Within the entries below, the lines from the one with "Starting antibody Fv, numbered" through the one with "Folding the sequences" are to be set down exactly, both ends kept.

Listed records Start Marker

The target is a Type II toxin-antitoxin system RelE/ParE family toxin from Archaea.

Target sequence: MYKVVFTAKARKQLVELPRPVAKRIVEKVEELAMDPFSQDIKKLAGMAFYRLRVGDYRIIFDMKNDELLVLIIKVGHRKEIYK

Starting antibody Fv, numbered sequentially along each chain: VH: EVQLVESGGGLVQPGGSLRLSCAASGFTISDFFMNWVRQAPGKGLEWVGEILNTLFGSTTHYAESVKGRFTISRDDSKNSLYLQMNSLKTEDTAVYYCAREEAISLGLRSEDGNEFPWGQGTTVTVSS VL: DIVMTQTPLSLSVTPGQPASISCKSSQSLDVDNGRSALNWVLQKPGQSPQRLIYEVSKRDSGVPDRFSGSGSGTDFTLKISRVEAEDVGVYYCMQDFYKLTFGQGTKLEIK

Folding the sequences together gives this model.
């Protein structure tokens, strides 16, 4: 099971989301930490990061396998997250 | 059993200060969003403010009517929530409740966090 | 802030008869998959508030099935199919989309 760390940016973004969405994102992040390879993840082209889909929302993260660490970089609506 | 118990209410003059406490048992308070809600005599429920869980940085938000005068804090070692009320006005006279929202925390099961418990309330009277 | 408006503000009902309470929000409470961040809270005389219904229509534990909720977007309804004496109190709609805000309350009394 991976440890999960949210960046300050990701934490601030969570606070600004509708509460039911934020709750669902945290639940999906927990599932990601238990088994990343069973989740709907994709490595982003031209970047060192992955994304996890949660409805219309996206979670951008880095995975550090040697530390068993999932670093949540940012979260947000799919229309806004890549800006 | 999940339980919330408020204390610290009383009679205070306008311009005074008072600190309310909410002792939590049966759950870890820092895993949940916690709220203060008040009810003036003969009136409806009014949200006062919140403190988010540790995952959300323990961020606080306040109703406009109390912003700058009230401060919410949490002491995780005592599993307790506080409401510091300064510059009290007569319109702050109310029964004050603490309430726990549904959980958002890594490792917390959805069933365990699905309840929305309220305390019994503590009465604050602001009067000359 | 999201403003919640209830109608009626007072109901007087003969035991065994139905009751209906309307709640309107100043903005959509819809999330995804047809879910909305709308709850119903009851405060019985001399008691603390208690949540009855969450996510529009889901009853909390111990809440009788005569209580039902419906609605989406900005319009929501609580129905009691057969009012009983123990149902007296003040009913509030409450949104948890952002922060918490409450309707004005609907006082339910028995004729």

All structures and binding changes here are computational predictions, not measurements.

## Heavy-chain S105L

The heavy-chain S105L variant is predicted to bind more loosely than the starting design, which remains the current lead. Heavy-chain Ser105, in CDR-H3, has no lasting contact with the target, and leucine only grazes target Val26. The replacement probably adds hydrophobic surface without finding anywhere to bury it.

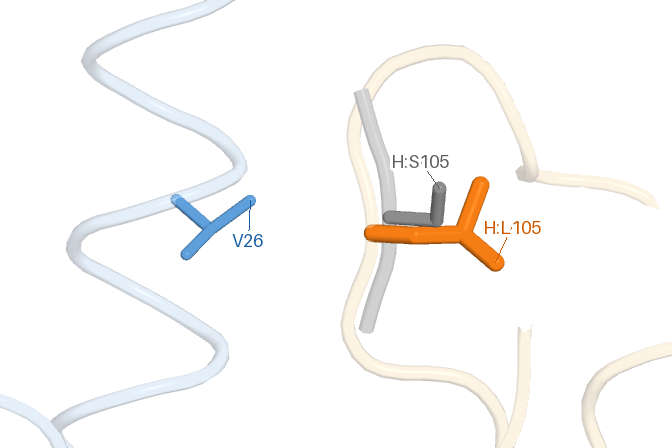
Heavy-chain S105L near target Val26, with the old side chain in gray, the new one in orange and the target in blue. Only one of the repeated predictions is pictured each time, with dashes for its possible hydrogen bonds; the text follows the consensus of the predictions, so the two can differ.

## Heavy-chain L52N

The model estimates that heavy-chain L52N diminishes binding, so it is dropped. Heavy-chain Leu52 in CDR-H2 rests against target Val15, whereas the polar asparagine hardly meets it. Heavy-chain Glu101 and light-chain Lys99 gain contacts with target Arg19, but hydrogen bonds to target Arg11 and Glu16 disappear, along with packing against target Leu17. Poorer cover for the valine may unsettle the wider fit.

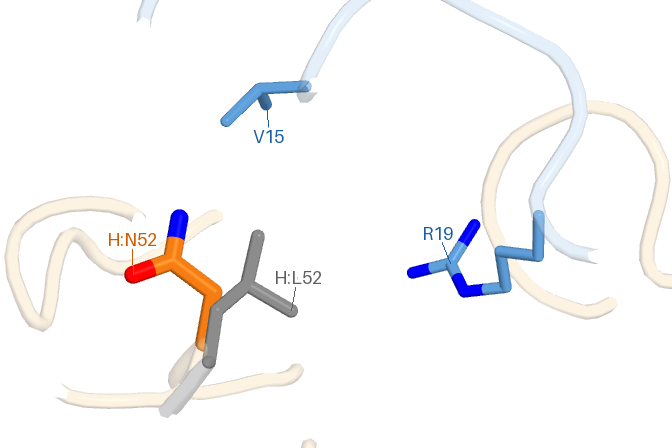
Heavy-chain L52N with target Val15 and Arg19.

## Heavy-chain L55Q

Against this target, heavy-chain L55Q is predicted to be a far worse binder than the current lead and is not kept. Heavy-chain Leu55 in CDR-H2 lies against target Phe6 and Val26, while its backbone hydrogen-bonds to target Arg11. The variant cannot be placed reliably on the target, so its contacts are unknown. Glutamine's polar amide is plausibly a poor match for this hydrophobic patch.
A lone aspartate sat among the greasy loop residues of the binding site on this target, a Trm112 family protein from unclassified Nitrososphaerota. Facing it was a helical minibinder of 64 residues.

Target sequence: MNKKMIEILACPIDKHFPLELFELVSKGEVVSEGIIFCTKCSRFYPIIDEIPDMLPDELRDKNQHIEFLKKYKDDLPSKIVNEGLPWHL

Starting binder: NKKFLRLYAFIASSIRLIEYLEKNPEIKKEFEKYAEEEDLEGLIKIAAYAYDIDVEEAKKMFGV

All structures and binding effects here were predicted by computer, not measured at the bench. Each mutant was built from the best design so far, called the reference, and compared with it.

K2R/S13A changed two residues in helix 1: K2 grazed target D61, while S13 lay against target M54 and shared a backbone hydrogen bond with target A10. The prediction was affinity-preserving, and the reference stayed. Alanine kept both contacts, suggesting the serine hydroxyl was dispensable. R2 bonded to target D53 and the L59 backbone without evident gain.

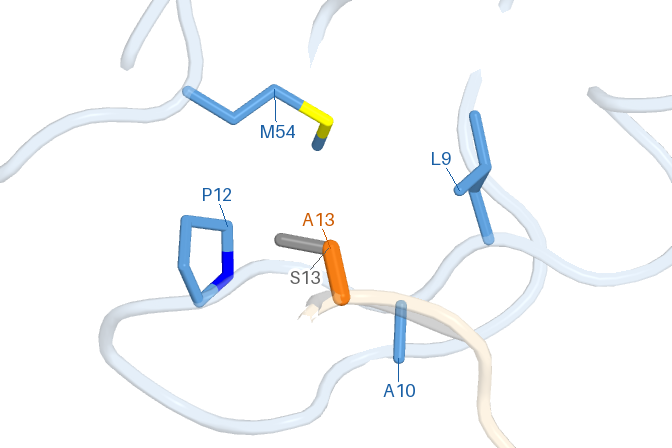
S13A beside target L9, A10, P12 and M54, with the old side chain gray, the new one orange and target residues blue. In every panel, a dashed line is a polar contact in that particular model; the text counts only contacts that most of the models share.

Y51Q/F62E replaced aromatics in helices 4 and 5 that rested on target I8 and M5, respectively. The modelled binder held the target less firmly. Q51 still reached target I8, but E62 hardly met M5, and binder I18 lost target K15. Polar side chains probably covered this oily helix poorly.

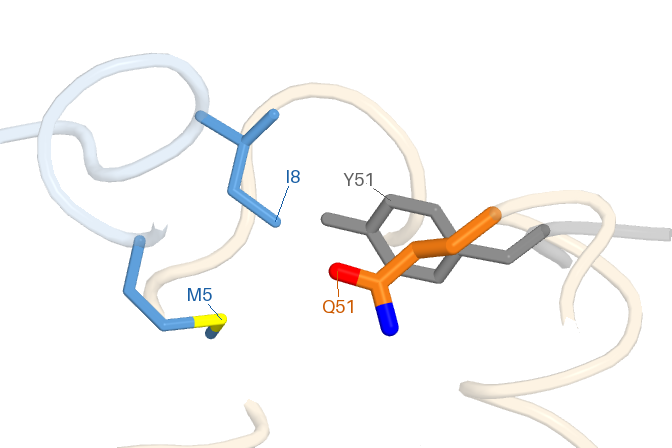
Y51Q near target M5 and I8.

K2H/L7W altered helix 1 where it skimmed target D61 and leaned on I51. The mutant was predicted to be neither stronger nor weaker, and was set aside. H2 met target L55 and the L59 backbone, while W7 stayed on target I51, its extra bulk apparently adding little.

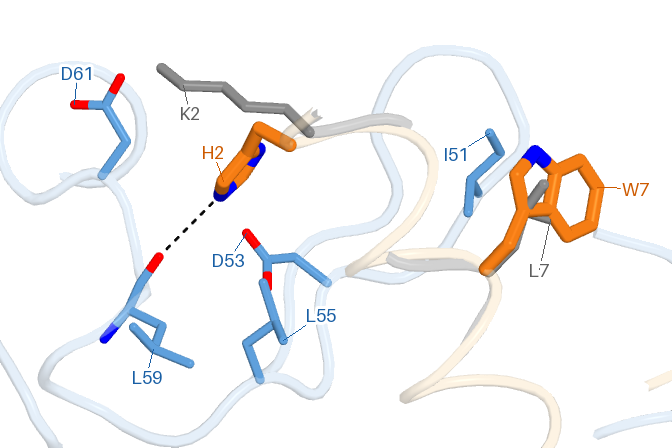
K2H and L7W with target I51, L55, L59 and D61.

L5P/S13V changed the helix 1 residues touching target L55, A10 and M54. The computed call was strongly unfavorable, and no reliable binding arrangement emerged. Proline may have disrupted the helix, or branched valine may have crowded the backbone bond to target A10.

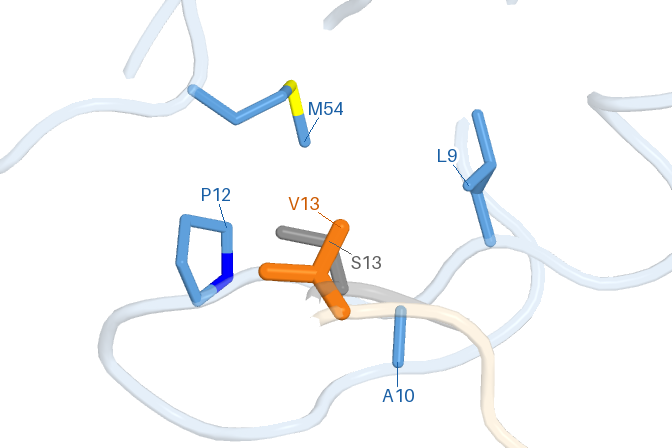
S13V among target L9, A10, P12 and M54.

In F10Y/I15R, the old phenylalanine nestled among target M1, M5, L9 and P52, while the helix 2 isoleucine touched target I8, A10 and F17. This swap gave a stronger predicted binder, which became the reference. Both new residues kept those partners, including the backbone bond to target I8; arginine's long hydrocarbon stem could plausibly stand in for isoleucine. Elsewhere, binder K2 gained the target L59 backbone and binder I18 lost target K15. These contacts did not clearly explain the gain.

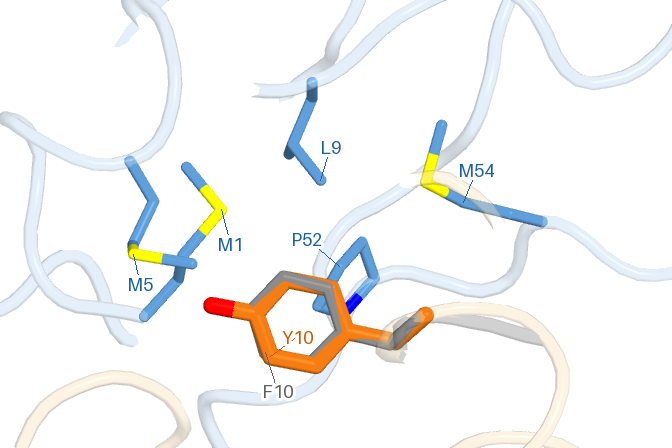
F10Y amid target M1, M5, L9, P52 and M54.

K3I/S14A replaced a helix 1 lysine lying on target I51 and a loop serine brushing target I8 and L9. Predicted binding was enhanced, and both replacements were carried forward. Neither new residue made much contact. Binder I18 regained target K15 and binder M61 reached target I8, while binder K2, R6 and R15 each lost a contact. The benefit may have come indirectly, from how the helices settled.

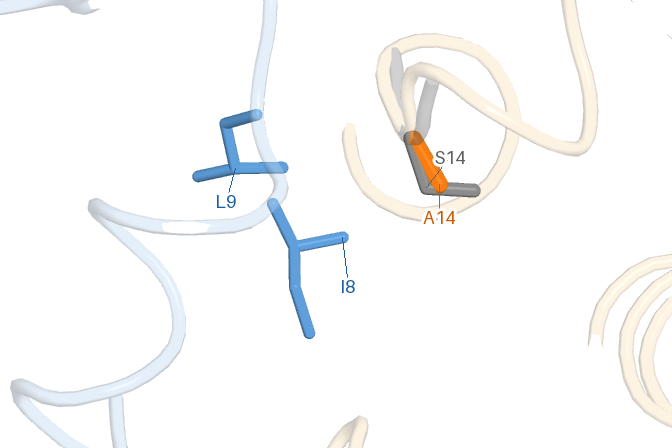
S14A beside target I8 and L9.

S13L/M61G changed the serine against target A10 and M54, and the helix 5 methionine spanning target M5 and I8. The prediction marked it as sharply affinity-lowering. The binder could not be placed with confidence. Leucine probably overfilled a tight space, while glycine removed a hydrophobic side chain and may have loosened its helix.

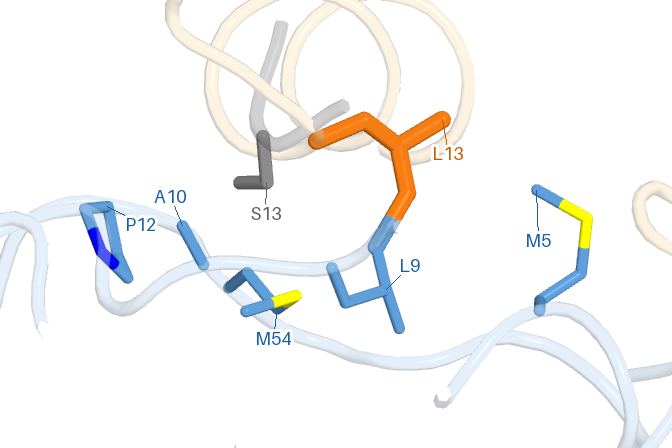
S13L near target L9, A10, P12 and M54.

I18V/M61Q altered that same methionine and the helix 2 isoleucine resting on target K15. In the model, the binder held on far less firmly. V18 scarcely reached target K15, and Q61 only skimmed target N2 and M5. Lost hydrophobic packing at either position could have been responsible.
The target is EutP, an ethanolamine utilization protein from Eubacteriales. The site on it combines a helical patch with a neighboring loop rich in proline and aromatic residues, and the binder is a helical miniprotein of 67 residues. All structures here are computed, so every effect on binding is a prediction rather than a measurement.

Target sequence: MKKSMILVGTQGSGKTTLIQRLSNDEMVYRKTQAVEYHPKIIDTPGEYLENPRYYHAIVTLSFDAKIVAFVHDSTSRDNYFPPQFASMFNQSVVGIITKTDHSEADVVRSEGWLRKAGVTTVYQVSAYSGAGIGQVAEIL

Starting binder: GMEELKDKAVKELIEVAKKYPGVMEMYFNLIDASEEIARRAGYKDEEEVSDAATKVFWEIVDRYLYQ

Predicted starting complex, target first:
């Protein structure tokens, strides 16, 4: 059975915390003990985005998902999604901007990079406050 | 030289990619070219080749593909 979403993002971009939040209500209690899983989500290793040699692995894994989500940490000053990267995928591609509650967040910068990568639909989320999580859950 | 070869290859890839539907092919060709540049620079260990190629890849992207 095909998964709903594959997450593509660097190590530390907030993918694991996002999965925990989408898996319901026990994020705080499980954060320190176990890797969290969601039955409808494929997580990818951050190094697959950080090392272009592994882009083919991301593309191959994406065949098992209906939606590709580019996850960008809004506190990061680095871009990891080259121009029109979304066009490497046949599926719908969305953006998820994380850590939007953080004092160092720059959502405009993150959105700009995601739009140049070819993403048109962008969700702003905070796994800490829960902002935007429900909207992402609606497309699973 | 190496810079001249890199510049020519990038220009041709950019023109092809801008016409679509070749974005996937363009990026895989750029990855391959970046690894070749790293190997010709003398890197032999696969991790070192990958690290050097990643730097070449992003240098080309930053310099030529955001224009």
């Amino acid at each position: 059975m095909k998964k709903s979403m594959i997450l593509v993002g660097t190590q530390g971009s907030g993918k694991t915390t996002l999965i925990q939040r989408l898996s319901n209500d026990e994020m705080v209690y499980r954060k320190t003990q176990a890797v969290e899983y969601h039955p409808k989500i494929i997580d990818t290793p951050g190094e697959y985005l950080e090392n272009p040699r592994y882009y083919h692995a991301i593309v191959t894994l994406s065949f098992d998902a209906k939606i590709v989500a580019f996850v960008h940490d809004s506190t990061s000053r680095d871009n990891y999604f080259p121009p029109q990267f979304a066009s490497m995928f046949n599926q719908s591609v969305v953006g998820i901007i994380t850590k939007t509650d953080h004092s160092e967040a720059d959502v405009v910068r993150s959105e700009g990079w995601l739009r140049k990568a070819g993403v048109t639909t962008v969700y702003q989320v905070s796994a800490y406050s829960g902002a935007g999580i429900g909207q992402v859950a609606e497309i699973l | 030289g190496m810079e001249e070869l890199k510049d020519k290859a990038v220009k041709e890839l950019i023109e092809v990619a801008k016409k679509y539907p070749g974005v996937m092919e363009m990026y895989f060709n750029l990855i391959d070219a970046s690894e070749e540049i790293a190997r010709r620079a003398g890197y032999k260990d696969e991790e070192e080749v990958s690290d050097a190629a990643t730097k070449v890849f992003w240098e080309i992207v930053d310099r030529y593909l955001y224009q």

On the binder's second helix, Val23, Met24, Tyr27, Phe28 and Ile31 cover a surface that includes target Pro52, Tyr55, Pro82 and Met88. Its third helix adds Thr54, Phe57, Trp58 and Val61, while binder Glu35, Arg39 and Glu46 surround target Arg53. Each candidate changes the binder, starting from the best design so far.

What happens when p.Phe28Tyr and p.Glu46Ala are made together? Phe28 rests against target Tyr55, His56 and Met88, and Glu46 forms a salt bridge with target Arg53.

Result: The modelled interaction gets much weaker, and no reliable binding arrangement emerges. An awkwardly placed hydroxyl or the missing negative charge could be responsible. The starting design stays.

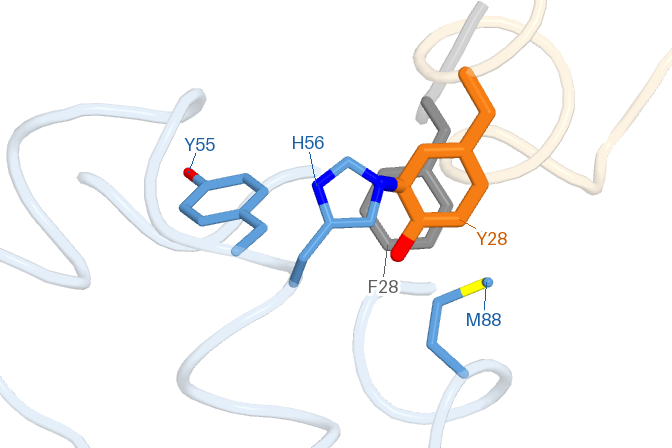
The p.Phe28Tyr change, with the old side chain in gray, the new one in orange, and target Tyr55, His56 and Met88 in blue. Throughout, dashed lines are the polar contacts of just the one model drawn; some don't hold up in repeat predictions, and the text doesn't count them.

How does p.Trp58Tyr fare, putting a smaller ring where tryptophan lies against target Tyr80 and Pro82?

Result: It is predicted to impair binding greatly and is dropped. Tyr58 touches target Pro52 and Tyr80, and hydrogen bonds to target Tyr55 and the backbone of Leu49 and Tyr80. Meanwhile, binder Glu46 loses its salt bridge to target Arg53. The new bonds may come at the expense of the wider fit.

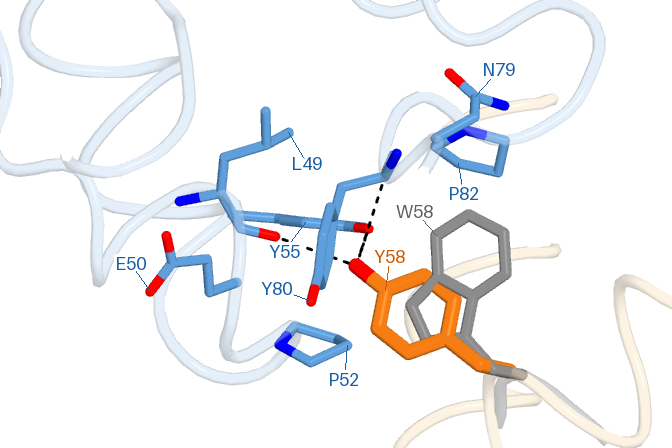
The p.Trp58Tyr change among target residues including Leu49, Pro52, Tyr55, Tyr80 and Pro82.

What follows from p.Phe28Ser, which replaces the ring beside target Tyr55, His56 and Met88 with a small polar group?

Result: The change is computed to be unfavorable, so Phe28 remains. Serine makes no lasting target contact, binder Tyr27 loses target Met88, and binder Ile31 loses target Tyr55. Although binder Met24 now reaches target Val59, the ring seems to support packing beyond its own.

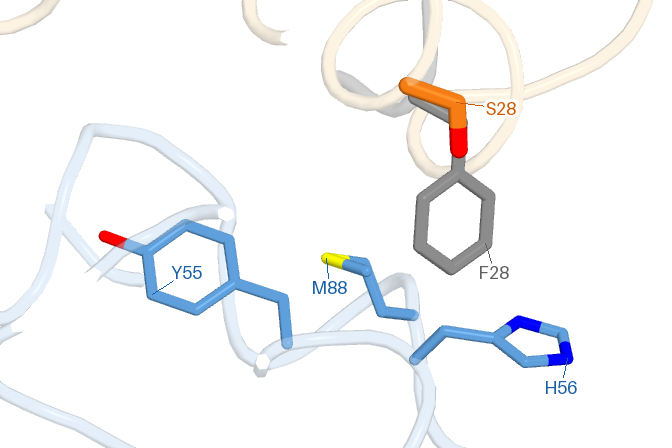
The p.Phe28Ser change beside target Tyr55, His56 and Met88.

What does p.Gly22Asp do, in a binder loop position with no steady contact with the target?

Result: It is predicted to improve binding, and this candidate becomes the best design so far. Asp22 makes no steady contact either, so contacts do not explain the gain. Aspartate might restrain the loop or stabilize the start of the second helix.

Listed records End Marker

Result:
Starting antibody Fv, numbered sequentially along each chain: VH: EVQLVESGGGLVQPGGSLRLSCAASGFTISDFFMNWVRQAPGKGLEWVGEILNTLFGSTTHYAESVKGRFTISRDDSKNSLYLQMNSLKTEDTAVYYCAREEAISLGLRSEDGNEFPWGQGTTVTVSS VL: DIVMTQTPLSLSVTPGQPASISCKSSQSLDVDNGRSALNWVLQKPGQSPQRLIYEVSKRDSGVPDRFSGSGSGTDFTLKISRVEAEDVGVYYCMQDFYKLTFGQGTKLEIK

Folding the sequences together gives this model.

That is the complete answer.